Diduck became a longtime Canuck. Kurvers was flipped after the season, but his crafty play down the stretch made a difference.
Less than a week later, Quinn moved off a malcontent of his own: Petri Skriko, who thrilled fans just a few seasons before but struggled to score the previous season and asked for a trade the summer before. Skriko was dumped on the Bruins for the draft pick that would become Mike Peca.
At the end of January he played one of the few remaining cards he had: he fired head coach Bob McCammon and installed himself behind the bench. The move was widely criticized at the time, most commentators noting it was Quinn who’d assembled the roster and McCammon had tried his best with what he had.
The Canucks saw the fireball from their own plane, which landed moments before and was taxiing to the gate.

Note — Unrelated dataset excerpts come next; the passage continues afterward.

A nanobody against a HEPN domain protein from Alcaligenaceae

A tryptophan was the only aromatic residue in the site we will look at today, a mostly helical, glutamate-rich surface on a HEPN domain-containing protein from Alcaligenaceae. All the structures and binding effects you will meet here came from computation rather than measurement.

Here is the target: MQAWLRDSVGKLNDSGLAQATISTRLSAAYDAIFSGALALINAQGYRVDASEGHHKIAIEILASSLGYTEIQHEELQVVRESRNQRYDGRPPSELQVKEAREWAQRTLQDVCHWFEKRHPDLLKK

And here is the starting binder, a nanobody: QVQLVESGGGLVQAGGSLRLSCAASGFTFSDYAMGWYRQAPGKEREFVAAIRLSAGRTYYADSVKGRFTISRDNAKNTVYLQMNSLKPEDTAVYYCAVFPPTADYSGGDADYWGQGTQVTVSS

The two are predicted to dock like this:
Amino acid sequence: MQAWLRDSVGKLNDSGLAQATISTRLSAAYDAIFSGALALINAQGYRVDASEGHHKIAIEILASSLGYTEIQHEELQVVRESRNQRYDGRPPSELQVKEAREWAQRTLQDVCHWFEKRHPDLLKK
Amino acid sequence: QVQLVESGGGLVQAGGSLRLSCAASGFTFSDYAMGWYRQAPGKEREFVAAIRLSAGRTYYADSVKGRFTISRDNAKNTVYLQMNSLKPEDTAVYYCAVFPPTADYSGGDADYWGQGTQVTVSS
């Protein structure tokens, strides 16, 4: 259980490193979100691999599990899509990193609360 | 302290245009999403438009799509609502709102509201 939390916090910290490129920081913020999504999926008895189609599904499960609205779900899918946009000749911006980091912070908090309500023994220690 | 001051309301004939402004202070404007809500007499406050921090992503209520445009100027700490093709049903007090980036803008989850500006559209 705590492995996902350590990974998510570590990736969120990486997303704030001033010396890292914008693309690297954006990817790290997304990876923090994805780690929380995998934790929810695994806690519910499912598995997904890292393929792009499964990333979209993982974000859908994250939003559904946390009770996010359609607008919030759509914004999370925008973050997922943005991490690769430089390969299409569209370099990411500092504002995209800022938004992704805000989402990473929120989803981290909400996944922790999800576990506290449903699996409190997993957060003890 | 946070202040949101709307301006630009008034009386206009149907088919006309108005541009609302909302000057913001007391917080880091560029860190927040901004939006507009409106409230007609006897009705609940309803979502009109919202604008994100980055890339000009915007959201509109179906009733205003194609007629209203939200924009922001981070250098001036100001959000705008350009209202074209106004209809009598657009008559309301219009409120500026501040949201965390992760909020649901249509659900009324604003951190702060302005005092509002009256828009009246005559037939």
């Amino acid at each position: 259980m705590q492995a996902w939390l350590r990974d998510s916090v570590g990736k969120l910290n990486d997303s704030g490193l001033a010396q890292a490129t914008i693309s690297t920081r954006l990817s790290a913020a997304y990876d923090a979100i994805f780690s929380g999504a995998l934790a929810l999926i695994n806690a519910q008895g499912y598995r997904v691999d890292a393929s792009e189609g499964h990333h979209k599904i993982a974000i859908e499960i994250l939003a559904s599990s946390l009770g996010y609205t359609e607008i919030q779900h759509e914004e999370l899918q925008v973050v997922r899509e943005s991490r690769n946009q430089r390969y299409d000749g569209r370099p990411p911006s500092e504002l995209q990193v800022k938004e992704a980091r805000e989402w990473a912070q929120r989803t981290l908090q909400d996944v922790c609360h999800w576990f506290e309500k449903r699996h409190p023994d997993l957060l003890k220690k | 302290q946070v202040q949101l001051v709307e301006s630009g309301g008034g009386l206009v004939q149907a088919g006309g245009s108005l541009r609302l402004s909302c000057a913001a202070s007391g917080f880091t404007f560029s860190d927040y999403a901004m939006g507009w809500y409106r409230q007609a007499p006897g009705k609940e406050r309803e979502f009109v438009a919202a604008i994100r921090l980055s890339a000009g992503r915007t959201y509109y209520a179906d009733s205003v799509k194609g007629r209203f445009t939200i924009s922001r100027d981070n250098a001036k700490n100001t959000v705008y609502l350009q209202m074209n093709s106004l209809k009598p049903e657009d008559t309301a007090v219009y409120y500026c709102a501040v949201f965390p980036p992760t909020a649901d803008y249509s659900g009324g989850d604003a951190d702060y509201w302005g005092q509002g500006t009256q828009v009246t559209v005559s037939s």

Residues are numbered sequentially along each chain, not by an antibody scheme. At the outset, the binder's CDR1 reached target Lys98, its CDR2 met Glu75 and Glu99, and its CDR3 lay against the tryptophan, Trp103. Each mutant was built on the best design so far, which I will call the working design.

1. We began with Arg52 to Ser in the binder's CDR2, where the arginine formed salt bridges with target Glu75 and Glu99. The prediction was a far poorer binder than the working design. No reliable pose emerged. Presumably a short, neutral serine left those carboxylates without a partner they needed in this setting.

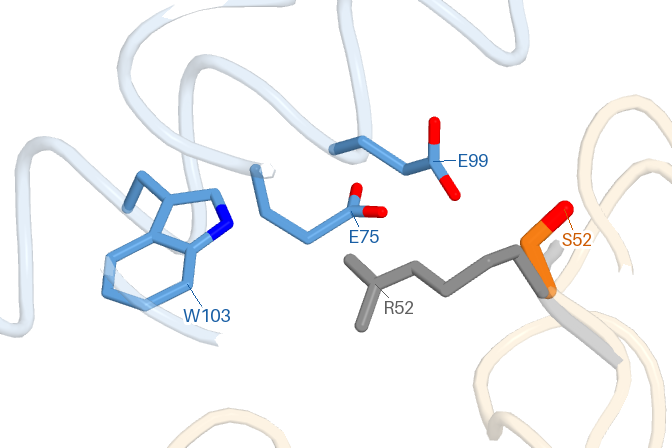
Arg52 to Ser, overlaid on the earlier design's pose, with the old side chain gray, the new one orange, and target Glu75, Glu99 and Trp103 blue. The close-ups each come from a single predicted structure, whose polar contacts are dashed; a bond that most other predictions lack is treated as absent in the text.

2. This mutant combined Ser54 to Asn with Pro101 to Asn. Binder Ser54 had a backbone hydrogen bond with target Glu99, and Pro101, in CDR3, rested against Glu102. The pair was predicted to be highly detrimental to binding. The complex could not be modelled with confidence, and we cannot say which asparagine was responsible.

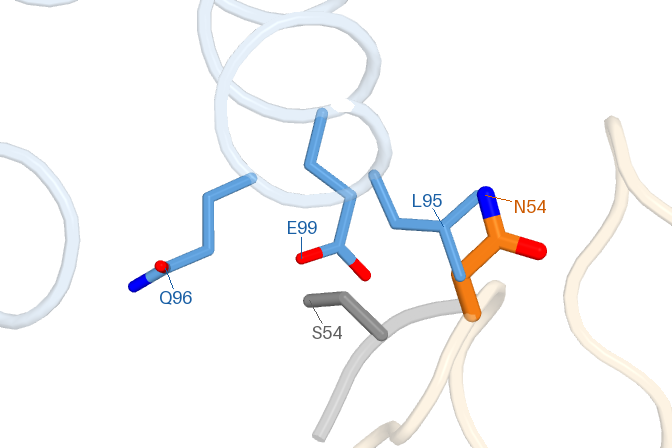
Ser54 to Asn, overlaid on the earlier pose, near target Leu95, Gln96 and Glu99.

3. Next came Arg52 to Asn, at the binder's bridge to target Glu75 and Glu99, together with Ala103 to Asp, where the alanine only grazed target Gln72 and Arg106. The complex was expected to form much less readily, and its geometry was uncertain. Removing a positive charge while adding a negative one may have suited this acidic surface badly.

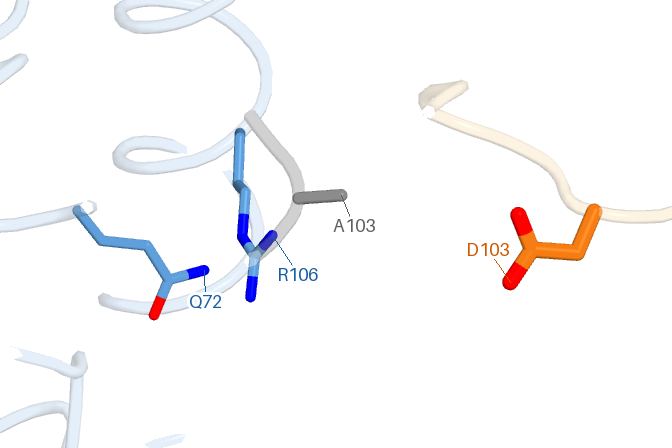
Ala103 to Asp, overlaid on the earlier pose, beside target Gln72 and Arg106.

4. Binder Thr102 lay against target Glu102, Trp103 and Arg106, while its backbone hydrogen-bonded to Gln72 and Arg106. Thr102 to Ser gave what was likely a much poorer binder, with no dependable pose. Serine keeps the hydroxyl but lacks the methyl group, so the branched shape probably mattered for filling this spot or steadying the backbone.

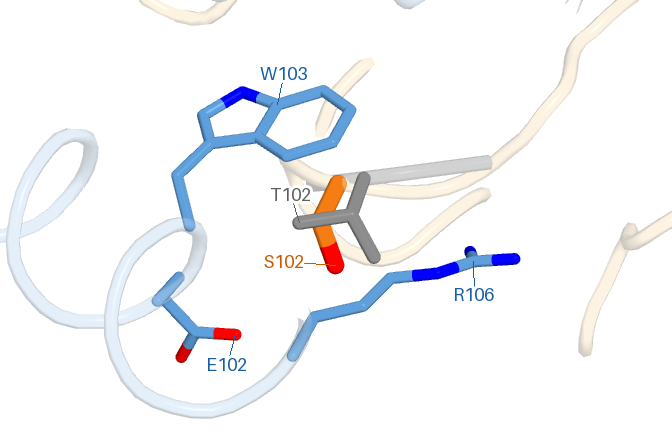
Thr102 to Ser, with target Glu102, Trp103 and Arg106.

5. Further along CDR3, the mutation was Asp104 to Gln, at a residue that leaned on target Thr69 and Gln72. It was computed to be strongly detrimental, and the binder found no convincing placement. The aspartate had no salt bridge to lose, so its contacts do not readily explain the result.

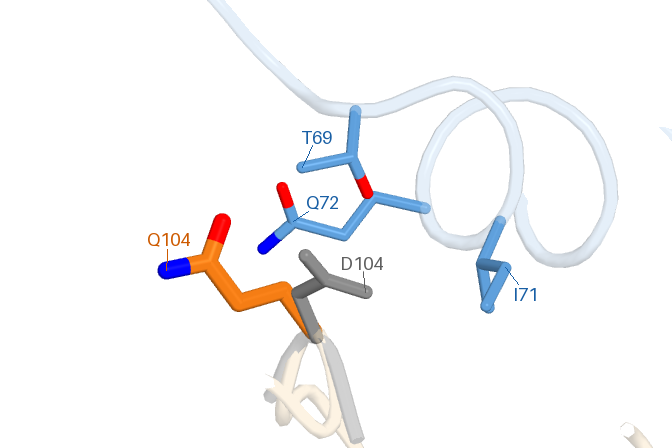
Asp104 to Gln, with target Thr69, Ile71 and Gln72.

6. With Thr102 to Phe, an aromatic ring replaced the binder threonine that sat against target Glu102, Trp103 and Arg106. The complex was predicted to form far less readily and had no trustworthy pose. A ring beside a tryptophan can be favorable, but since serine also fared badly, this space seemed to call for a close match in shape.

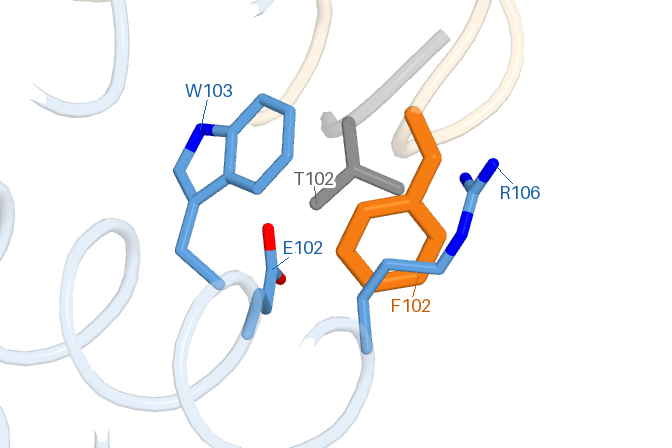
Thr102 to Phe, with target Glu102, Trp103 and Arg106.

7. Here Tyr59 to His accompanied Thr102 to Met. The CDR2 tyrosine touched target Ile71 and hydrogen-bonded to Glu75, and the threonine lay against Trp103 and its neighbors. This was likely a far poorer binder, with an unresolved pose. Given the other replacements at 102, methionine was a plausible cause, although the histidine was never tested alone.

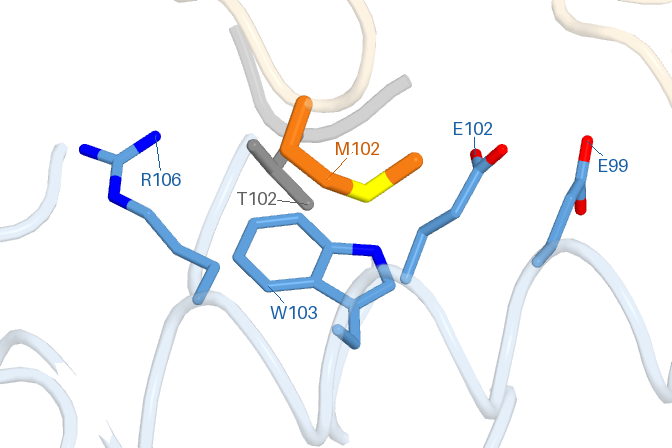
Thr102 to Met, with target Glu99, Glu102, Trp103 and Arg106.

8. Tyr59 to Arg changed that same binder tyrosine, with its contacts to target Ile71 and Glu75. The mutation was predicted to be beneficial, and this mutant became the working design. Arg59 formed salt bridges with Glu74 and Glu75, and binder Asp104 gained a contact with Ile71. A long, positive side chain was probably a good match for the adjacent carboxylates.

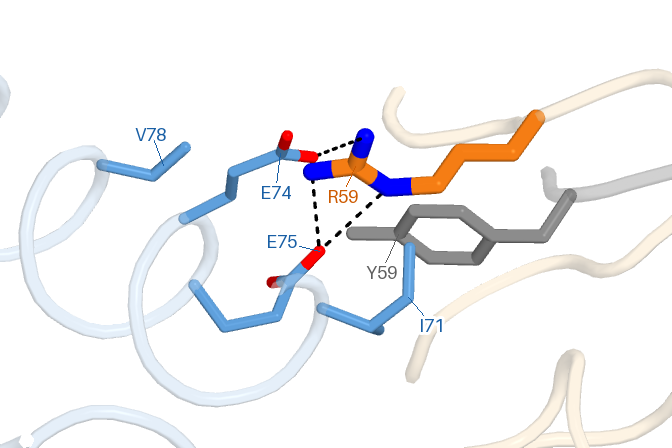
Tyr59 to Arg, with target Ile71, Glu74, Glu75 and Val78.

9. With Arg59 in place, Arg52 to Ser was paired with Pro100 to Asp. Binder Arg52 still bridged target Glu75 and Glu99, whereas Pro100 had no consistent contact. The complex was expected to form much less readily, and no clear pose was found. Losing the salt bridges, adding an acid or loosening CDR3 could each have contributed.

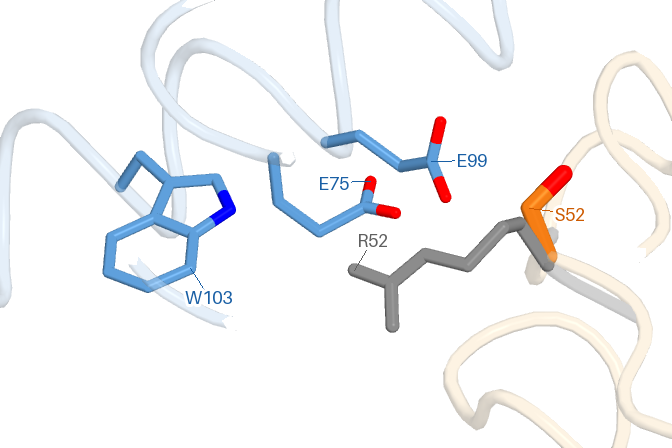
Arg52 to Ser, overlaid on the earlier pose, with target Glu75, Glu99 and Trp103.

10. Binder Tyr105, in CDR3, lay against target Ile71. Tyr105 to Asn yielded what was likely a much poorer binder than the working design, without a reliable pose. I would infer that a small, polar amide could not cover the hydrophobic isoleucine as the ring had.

But by the end of the month, Quinn’s Canucks had recovered enough to be 5-6-2 under his direction. But the Canucks’ opened March with a pair of brutal losses — 7-1 to Montreal, then 8-0 to Chicago — and Quinn made his final moves. On March 5 he made two trades, one massive, one smaller, both of which would have lasting positive impact on his squad.
The big trade is well known: Quinn traded hard-rock defenceman Garth Butcher and underachieving Dan Quinn to St. Louis for speedy sniper Geoff Courtnall, playmaker Cliff Ronning, bruising winger Sergio Momesso and hard-nosed defenceman Robert Dirk. All four became key Canucks almost immediately.
And that same day, Quinn picked up tough defenceman Dana Murzyn from the Flames for grinder Ron Stern and spare part defenceman Kevan Guy.
These moves would give the Canucks a new identity: they were suddenly a big strong team, with doses of skill mixed in.
If current Canucks management were to plot a similar course, it would not be a surprise. President Jim Rutherford has a long career of making trades when he has to, of understanding how to move on from acquisitions that don’t work. GM Patrik Allvin’s resumé is much shorter, but he’s shown a similar willingness to mix things up.
Allvin himself has admitted he may have to make a change to his team’s chemistry to get their playoff ambitions back on course.
He may be running out of time to do so.